* [TASK OBJECTIVE]: Up to and including the line with "Folding the sequences", repeat every line of the listing exactly, beginning at the first.

* [SOURCE DATA]:
* * *
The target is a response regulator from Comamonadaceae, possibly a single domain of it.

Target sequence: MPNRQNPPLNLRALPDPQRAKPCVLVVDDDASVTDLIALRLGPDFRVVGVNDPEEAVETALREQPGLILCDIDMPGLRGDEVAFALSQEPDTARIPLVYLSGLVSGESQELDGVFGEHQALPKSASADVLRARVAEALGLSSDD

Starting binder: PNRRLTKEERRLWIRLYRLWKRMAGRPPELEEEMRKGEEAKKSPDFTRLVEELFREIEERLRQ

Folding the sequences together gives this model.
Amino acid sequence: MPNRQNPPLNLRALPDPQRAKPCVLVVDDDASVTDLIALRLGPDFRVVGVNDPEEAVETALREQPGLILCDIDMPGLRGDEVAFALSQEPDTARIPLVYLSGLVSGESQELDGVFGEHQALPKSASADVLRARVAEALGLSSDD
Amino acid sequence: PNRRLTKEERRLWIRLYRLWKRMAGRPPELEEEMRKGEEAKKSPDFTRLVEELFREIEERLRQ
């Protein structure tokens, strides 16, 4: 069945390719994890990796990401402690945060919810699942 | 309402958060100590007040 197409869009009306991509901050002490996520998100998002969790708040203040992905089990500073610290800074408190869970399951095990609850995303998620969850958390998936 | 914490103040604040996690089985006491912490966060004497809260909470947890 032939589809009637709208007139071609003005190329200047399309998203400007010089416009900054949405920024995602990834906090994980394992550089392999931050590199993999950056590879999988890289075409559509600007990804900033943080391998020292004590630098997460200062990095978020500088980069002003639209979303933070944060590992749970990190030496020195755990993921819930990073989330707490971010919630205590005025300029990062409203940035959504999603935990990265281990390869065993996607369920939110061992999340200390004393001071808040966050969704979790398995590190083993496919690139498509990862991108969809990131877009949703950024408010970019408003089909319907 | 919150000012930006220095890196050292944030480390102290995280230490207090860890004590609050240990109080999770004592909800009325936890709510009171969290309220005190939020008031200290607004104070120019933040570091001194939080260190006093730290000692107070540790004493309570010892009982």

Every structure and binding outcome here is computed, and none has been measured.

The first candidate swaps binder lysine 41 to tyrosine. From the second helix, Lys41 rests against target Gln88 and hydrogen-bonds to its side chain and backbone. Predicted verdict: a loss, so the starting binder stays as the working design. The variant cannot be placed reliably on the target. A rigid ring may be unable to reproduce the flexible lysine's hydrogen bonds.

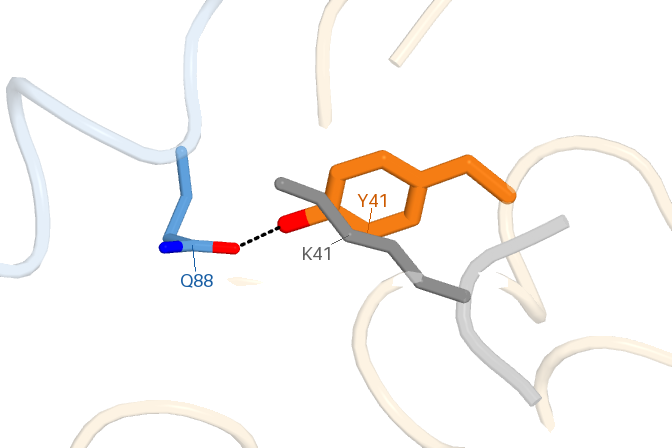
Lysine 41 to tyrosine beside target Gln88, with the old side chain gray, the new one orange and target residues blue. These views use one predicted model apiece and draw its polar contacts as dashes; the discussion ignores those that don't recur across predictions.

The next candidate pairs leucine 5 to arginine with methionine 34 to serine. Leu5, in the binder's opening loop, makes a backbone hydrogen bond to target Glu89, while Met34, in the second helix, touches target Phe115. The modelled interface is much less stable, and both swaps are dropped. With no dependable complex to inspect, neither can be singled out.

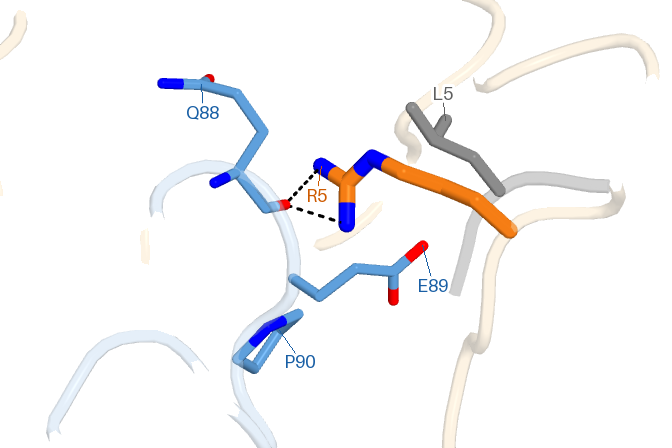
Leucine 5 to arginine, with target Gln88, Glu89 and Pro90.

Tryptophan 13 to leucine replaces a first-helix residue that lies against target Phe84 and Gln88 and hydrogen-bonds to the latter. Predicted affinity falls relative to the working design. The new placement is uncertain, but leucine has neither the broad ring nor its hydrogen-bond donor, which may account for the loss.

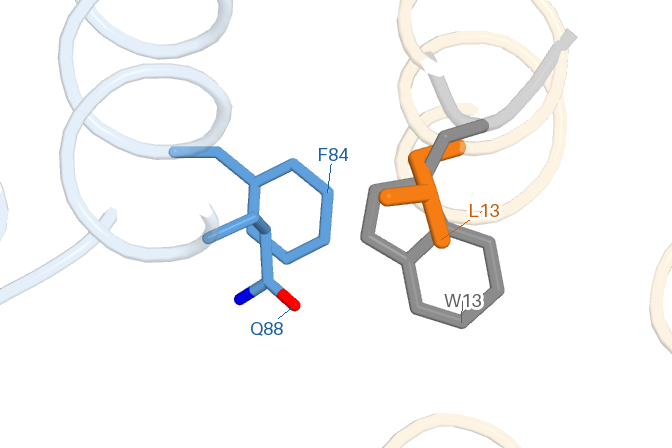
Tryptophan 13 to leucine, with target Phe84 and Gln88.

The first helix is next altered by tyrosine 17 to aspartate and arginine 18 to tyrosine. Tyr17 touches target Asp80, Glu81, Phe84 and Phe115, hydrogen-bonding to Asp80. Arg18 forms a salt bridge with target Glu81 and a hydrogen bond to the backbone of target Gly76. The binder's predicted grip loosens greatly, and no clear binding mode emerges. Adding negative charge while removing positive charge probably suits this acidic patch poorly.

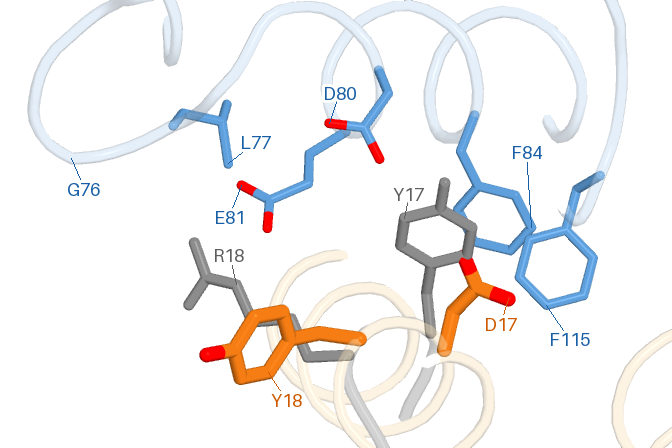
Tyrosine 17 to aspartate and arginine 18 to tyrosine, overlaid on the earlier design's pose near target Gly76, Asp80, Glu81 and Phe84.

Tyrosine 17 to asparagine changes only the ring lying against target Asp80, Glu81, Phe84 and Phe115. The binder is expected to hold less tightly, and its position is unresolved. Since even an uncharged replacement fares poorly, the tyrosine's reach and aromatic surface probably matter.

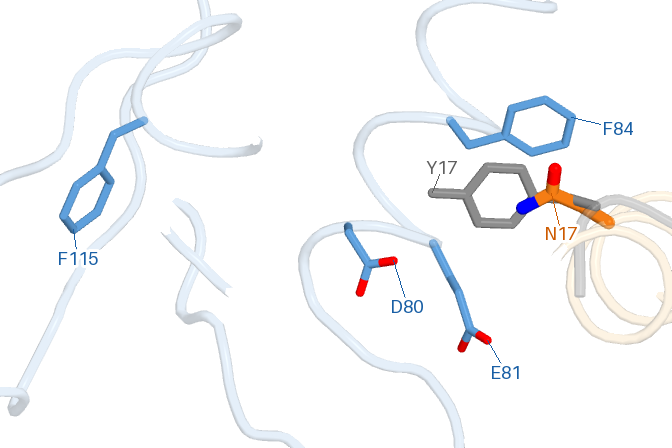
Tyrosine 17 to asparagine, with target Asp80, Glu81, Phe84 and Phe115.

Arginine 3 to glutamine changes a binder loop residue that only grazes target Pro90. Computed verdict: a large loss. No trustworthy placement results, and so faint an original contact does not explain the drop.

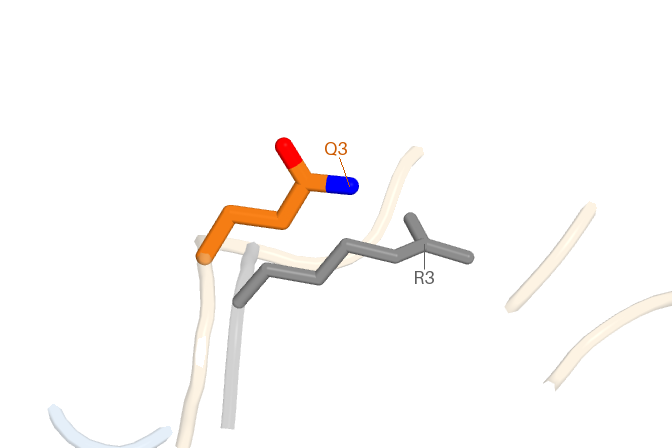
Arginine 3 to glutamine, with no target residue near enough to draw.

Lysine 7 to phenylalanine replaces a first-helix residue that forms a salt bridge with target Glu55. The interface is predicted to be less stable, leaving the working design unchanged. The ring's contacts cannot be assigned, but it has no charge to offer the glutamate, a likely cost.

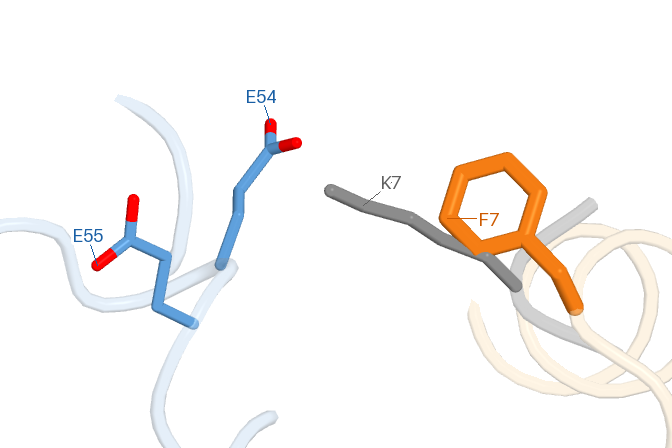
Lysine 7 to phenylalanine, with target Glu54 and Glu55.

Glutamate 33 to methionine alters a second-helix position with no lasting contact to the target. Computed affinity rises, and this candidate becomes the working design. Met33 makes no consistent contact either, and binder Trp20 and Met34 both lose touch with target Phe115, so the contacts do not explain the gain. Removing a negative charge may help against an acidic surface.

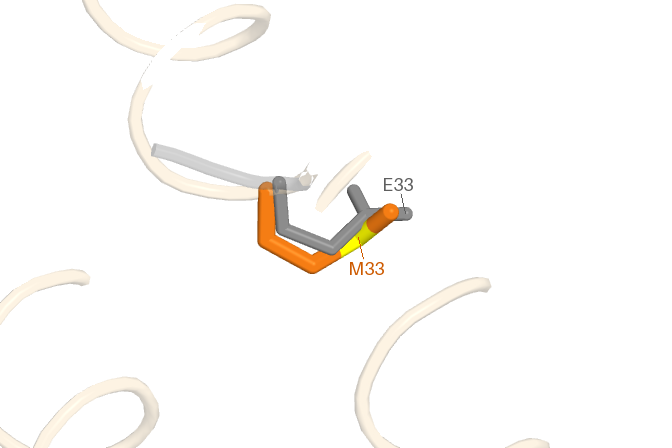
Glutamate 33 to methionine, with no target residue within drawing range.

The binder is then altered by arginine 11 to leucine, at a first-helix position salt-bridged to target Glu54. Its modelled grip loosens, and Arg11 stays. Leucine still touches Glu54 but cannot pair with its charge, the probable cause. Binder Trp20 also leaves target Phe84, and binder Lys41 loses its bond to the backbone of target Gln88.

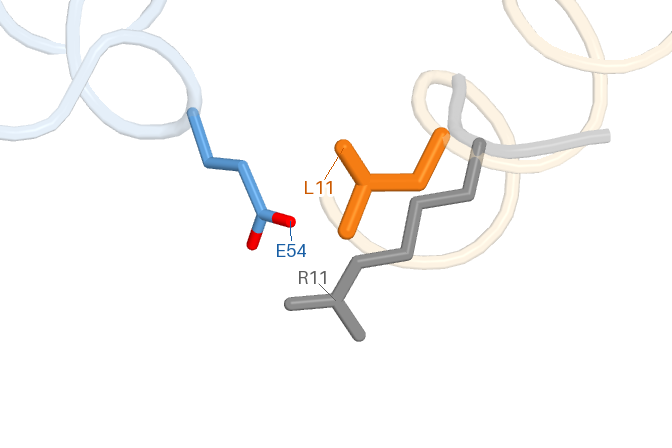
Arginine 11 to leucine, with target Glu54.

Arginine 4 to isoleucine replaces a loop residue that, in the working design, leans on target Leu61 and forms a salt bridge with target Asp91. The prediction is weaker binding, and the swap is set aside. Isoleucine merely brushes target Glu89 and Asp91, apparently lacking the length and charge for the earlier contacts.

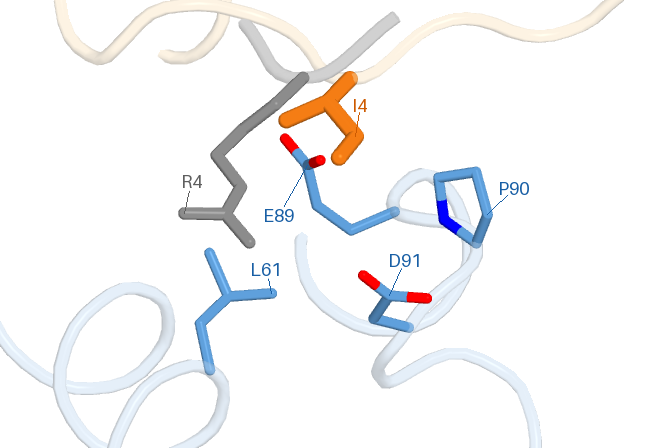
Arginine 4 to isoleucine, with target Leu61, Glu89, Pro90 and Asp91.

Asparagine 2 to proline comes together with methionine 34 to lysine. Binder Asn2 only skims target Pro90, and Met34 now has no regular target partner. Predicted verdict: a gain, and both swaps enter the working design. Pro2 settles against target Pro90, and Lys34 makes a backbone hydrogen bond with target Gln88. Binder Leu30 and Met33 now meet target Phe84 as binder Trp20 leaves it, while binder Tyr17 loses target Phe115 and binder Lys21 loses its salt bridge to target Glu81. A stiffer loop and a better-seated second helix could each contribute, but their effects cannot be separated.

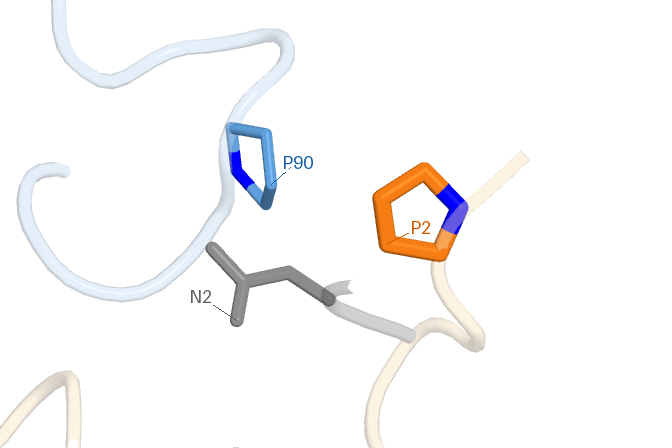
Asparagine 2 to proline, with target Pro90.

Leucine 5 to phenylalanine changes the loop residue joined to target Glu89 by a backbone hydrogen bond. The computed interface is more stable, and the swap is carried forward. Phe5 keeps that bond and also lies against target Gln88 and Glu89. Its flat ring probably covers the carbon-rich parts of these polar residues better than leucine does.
* * *
* [RESULT BELOW]:
The target is a response regulator from Comamonadaceae, possibly a single domain of it.

Target sequence: MPNRQNPPLNLRALPDPQRAKPCVLVVDDDASVTDLIALRLGPDFRVVGVNDPEEAVETALREQPGLILCDIDMPGLRGDEVAFALSQEPDTARIPLVYLSGLVSGESQELDGVFGEHQALPKSASADVLRARVAEALGLSSDD

Starting binder: PNRRLTKEERRLWIRLYRLWKRMAGRPPELEEEMRKGEEAKKSPDFTRLVEELFREIEERLRQ

Folding the sequences together gives this model.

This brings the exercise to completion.